To maintain analytical integrity by reducing error and associated downstream economic losses, companies should implement volume verification methods of performance evaluation to understand whether critical volumes are being accurately and precisely dispensed. As process control continues to be emphasized, a robust volume verification method should be implemented so that liquid handler behavior is known, optimized, and verified to deliver desired target volumes for all levels of assay development. The volume verification method should serve as an essential tool in all laboratories that use liquid handling methodology because it is hard to manage and minimize error with no means to identify it in the first place. The more frequently liquid handler checks are performed, the sooner malfunctioning liquid handlers will be detected, fixed, and brought back into line.

REFERENCES

1.) Vaccaro, W. 2007. Minimizing Liquid Delivery Risk: Operators As Sources of Error. Am. Lab. News:16-17.

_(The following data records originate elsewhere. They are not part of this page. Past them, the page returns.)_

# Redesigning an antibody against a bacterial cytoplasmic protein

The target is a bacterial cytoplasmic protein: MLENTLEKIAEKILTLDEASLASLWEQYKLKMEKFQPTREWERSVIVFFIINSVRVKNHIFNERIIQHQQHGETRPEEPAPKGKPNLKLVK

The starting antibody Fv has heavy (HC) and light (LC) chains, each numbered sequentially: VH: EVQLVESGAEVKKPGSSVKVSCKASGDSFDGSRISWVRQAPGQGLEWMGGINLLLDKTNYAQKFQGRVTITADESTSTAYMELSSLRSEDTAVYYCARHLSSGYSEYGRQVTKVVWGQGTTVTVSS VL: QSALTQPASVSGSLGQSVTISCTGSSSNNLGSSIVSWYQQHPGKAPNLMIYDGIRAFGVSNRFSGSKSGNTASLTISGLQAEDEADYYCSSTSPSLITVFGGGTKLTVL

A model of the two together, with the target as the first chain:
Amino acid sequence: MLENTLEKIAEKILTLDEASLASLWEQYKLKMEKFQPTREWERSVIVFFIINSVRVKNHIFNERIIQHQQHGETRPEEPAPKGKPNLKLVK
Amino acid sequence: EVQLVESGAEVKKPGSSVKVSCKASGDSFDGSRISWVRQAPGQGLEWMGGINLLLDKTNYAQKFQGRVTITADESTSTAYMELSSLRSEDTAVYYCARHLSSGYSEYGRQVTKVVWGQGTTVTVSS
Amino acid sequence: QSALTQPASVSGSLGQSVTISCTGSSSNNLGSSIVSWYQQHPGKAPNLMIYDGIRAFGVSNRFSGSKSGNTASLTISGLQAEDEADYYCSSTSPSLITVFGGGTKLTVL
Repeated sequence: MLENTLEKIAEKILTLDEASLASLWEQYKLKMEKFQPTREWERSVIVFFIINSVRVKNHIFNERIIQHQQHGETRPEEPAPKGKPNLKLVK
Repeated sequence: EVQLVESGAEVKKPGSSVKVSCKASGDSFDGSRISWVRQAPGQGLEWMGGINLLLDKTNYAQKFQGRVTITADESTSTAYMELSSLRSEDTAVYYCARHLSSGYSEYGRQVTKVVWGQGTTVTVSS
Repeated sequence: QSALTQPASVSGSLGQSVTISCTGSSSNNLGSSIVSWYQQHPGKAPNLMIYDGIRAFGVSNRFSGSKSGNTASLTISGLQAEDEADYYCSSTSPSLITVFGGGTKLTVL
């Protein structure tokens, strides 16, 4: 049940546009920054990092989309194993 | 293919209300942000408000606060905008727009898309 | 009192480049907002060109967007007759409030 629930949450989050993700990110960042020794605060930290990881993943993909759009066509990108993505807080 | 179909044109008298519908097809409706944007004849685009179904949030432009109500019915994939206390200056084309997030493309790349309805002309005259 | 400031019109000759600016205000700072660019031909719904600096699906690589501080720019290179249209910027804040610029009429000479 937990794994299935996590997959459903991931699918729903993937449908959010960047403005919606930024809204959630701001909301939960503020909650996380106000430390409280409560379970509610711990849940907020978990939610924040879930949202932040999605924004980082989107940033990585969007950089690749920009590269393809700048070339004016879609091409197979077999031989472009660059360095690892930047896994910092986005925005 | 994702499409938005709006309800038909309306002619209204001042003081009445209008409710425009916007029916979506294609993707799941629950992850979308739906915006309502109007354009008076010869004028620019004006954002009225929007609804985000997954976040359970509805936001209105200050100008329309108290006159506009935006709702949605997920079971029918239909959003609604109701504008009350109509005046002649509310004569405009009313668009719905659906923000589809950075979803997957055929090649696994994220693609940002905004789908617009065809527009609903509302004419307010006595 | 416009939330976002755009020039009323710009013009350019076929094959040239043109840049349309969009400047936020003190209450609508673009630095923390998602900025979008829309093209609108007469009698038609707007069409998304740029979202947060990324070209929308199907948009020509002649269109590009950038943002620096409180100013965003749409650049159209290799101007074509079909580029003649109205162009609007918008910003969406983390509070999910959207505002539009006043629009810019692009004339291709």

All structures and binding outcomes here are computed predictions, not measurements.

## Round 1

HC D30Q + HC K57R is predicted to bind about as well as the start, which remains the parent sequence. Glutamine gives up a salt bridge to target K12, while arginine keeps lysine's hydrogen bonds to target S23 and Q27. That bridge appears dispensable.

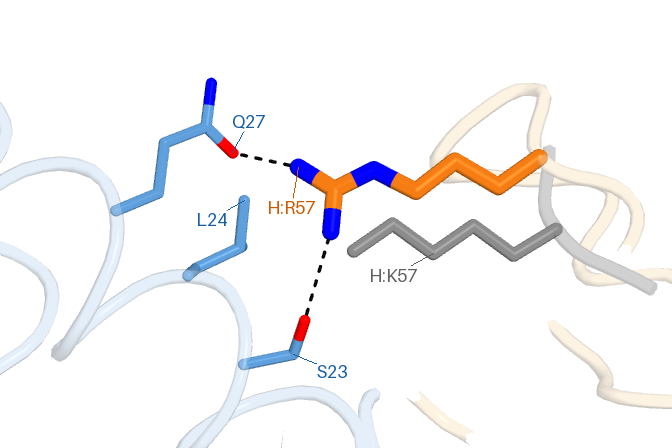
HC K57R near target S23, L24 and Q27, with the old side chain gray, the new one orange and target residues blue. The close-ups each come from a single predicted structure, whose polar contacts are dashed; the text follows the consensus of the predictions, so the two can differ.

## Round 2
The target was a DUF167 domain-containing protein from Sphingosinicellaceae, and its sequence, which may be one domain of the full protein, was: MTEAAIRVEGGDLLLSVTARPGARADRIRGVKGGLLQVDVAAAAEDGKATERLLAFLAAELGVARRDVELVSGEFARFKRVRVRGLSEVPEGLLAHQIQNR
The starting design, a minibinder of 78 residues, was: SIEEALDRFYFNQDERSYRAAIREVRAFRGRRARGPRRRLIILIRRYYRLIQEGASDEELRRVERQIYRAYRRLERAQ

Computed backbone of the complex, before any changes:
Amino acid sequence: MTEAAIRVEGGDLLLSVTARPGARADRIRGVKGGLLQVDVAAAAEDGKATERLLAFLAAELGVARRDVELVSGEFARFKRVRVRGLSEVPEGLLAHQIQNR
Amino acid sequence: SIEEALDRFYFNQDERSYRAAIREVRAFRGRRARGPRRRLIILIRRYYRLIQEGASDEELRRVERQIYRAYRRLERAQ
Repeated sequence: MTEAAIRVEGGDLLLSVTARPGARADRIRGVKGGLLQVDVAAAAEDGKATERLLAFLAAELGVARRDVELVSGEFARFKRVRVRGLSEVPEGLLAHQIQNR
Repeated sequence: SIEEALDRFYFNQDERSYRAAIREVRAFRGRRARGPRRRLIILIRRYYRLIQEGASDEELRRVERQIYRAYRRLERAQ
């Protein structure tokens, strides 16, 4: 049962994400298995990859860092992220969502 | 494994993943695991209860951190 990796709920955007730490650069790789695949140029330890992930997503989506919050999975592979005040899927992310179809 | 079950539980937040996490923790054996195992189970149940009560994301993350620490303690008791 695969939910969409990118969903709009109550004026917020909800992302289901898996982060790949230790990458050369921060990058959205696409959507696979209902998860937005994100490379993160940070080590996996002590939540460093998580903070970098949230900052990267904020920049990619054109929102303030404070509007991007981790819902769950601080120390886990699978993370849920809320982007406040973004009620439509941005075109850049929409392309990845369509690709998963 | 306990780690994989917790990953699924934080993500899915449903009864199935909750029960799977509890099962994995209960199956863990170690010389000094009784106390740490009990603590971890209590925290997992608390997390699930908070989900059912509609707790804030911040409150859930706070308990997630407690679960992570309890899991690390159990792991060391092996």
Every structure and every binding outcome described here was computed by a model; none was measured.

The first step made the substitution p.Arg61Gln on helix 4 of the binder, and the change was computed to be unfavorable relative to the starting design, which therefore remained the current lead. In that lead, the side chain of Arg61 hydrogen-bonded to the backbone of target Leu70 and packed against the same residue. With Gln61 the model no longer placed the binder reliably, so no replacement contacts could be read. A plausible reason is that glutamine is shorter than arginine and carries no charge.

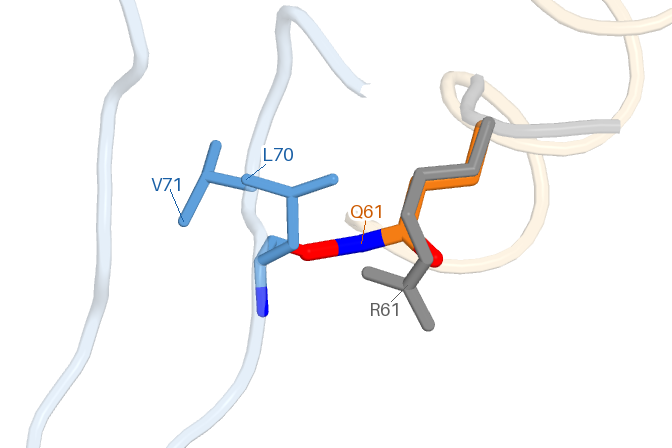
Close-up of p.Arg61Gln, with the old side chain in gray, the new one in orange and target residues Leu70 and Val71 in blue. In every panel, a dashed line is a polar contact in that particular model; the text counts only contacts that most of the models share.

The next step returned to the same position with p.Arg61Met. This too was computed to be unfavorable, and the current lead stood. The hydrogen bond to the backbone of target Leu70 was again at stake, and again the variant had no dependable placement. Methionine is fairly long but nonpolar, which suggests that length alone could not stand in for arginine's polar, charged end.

2.) Dong, H. 2006. The Use of a Dual Dye Photometric Calibration Method to Identify Possible Sample Dilution from an Automated Multichannel Liquid-Handling System. J. Assoc. Lab. Autom. 11:60-64.

3.) Bradshaw, JT. 2005. Multichannel Verification System (MVS): A Dual-Dye Ratiometric Photometry System for Performance Verification of Multichannel Liquid Delivery Devices. J. Assoc. Lab. Autom.:35-42.

4.) Knaide, TR. 2006. Rapid Volume Verification in High-Density Microtiter Plates Using Dual-Dye Photometry. J. Assoc. Lab. Autom. 11:319-322.

5.) Albert, KJ. 2006. Verifying Liquid Handler Performance for Complex or Non-Aqueous Reagents: A New Approach. J. Assoc. Lab. Autom. 11:172-180.

6.) Albert, KJ, and JT. Bradshaw. 2007. Importance of Integrating a Volume Verification Method for Liquid Handlers: Applications in Learning Performance Behavior. J. Assoc. Lab. Autom.:172-180.